We are NOT roofying him just to get him to pass out so we can build a masive snow cock in his yard.
Check Facebook. Random dude tagged us in photos from last night dancing at Denny's while eating a sampler platter. 1. How does he have our names, and 2. You said we ate at Tbell.
Just a heads up before you get home. Took the shelves out of the fridge so i could fit the beer ball and bucket of riot punch. Apparently i decided the stove was the best place to keep them. They got cooked when we pre heated to cook a bird we shot. This may be the final straw for our security deposit
Seriously, do normal people actually get work done being this hungover? No wonder the economy's in the shitter
Like do you realize his dealer came out with a gun and we laughed like it was all just fun and games...
My drunken abilities have only improved since college....I can navigate the streets of chicago like no ones business, do push-ups to hail a taxi and instantly become an mma fighter after 3 shots of hennessy
Our room will be decorated with my urine.

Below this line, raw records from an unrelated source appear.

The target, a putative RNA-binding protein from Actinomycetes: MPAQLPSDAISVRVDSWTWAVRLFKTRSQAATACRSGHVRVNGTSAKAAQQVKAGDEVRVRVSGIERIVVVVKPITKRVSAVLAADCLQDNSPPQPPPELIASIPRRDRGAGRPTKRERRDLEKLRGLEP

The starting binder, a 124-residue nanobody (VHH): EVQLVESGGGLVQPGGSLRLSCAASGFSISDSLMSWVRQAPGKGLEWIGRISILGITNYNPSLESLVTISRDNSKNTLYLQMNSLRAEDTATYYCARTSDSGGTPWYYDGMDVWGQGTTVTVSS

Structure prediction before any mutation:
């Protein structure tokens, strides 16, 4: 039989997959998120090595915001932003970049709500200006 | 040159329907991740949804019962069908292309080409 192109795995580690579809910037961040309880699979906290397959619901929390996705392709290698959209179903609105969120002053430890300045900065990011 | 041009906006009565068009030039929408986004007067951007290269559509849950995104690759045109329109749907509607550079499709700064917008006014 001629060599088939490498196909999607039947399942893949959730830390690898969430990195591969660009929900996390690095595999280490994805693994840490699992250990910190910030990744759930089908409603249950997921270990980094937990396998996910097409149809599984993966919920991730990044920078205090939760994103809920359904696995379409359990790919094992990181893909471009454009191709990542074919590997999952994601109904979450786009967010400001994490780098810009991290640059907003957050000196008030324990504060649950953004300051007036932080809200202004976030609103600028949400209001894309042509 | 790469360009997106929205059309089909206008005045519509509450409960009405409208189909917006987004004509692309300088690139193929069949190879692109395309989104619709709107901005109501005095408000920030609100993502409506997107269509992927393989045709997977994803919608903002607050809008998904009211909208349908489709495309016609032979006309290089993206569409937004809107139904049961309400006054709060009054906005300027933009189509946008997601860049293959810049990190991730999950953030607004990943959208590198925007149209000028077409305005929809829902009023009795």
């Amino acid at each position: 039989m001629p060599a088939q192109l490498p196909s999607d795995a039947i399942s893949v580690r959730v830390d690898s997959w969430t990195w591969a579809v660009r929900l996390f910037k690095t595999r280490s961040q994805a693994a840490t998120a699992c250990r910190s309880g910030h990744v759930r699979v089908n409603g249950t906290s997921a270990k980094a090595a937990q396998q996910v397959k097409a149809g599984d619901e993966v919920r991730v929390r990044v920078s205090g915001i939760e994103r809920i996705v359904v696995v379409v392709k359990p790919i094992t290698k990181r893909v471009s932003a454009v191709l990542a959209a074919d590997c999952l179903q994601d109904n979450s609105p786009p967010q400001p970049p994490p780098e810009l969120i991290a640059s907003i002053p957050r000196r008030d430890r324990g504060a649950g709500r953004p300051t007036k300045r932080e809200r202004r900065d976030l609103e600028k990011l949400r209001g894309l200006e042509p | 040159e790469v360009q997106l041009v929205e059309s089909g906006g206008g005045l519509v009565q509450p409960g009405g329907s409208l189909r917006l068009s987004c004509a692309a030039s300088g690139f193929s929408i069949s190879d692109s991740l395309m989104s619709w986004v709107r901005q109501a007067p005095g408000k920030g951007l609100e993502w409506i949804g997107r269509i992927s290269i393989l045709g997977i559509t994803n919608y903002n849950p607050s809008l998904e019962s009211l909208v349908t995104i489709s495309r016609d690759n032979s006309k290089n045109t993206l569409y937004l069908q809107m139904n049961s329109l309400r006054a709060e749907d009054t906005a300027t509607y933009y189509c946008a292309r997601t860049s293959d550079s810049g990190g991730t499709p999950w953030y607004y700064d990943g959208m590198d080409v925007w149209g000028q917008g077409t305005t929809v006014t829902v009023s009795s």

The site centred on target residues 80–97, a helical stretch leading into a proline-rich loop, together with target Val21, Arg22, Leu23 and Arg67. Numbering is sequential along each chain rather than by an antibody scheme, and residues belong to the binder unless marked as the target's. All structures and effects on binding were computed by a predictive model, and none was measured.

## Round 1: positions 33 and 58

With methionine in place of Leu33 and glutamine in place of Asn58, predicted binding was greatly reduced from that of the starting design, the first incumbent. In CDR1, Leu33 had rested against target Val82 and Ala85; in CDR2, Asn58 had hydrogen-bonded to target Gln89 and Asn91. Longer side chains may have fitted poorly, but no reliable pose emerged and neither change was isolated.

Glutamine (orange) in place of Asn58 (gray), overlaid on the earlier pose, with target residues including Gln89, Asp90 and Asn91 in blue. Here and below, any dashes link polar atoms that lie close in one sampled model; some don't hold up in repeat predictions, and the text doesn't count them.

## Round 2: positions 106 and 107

Did you seduce any young men into coming home to your love nest of poutine and jäger bombs?
Just an FYI if we break up I'm going to sleep with your cousin or who ever my dealer is.
What should I say back?
Well, how do you want the conversation to go?
Straight into my pants.
Nothing is working I'm going to die alone and on hold with a State Farm representative
I have six new people in my phone that I don't remember adding. One of them is "Bourbon Yeah." Successful evening?
dude if looks could fuck you two would've been naked in front of everybody
If I don't get alcohol poisoning from tonight I don't think i ever will.